Abstracts

S9.3 Imaging in Urogynaecology

Dr Ixora Kamisan Atan
Symposium 9 – Urogynaecology & the Gynaecologist

Universiti Kebangsaan Malaysia Medical Centre (UKMMC), Malaysia

Imaging of the lower urinary tract was first described in 1928, followed by bead chain cystourethrography in the 1940s and video cystourethrography when fluoroscopy was introduced in 1970s. In recent decades there is an increasing interest in lower urinary tract and pelvic floor imaging amongst urogynaecologists and pelvic floor surgeons. This may be attributed by the fact that female pelvic floor dysfunction involves multifactorial aetiology and pathophysiology, which are still poorly understood. Imaging has a great potential to enhance both research and clinical management in this field. To date this potential is still underutilised.

With advances in medical imaging, imaging of the lower urinary tract and pelvic floor can be achieved by various techniques such as X-ray, computed tomography (CT), magnetic resonance imaging (MRI), and ultrasound (either endovaginal, translabial/transperineal or endoanal). Although MRI and CT provide high quality imaging, they are limited by cost and accessibility. Surgical management of pelvic floor disorders depends on a comprehensive understanding of the structural integrity and function of the pelvic floor. Ultrasonography (especially transperineal and translabial approach) has emerged as a procedure that is relatively easy to perform, cost-effective and widely available, thus generally superior for pelvic floor imaging.

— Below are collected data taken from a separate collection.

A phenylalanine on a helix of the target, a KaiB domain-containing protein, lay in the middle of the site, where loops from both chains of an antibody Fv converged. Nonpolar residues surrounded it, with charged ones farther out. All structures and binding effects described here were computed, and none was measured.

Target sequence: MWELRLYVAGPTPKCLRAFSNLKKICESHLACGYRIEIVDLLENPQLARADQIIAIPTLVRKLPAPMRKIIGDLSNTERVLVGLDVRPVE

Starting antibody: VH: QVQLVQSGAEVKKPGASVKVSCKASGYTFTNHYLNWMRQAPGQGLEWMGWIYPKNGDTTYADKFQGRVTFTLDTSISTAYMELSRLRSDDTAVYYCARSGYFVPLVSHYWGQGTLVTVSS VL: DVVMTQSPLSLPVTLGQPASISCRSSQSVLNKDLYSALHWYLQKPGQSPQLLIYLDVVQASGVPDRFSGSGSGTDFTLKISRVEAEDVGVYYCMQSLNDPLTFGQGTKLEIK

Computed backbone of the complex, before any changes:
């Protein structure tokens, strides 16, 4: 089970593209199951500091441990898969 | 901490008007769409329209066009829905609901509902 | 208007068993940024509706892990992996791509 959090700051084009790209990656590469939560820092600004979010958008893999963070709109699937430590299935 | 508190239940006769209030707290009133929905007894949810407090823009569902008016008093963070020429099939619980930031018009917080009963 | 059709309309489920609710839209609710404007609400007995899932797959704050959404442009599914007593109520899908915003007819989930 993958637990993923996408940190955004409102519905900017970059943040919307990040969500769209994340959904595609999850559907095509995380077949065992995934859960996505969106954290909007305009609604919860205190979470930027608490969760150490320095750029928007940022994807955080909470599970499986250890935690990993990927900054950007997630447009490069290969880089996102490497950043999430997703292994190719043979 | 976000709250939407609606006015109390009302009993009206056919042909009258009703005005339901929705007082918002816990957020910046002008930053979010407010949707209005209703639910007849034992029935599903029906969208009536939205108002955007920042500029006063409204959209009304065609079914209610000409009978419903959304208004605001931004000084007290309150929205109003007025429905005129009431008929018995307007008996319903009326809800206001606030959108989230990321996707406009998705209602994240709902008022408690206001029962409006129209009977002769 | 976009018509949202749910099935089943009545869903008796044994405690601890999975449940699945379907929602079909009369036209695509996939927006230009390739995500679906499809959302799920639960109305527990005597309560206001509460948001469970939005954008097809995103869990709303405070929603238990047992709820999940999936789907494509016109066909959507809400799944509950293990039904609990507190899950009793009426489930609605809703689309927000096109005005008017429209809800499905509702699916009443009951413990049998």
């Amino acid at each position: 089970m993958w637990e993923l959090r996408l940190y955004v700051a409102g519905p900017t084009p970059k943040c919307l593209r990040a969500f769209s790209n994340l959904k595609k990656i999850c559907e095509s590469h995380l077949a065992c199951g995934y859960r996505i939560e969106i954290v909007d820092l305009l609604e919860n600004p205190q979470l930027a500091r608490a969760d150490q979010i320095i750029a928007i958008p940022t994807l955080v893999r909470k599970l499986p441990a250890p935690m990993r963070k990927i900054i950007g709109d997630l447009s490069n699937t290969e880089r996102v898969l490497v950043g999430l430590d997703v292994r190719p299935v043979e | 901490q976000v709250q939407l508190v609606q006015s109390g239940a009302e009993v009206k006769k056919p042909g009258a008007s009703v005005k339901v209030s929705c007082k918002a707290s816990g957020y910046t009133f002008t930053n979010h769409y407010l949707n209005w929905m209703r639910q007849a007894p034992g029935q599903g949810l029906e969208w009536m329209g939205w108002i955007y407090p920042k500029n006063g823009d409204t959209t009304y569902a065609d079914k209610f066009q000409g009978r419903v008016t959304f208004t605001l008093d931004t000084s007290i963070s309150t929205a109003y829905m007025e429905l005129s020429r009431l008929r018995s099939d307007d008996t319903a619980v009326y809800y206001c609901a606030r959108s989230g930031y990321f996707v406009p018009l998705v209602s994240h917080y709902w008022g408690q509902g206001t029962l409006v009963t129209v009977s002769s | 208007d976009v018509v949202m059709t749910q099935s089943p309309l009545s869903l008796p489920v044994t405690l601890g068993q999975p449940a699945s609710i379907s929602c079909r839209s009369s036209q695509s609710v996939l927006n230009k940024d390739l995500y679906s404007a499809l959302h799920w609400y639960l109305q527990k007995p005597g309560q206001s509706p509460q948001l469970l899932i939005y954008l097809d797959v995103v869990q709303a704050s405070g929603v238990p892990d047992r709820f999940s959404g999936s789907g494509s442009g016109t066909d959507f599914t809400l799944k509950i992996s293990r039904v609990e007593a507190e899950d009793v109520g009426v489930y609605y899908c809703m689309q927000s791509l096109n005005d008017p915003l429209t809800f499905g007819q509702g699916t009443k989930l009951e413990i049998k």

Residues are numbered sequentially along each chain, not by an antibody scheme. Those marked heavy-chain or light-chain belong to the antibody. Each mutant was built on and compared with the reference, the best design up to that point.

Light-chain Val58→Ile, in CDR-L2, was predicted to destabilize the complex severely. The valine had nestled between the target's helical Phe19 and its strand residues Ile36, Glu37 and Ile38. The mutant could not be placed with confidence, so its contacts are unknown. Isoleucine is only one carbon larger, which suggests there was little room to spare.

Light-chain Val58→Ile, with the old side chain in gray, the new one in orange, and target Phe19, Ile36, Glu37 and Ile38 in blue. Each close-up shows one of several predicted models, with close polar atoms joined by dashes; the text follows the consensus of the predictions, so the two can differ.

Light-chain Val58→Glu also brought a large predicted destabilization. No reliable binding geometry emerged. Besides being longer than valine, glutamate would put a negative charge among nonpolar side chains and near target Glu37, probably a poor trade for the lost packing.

Its clinical utility in the management of incontinent women and those with pelvic organ prolapse is well documented in the literature. These include diagnostic work-up, pre-operative investigations, dealing with treatment failure and post-operative complications. Ultrasound including two-dimensional (2D), three-dimensional (3D) and 4D imaging provide information on residual bladder volume, detrusor wall thickness, and bladder neck mobility, and in assessing pelvic organ prolapse as well as levator ani function and integrity. It is equivalent to other imaging modalities in diagnosing conditions as diverse as urethral diverticulum, rectal intussusception and levator ani trauma. Assessment of levator integrity facilitates patient selection for prolapse mesh augmented pelvic reconstructive surgery by identifying those at high risk of recurrence. It also allows evaluation of obstructed defecation and fecal incontinence, and visualisation of modern slings and mesh implants dynamically. Birth trauma to the levator ani muscle which seems to be the central aetiological factor for pelvic organ prolapse and recurrence is easily diagnosed by pelvic floor ultrasound. Similarly, delivery-related trauma to the external and internal anal sphincter is central to the aetiology of anal incontinence in women is easily diagnosed using either endo- or exoanal (translabial or perineal) ultrasound.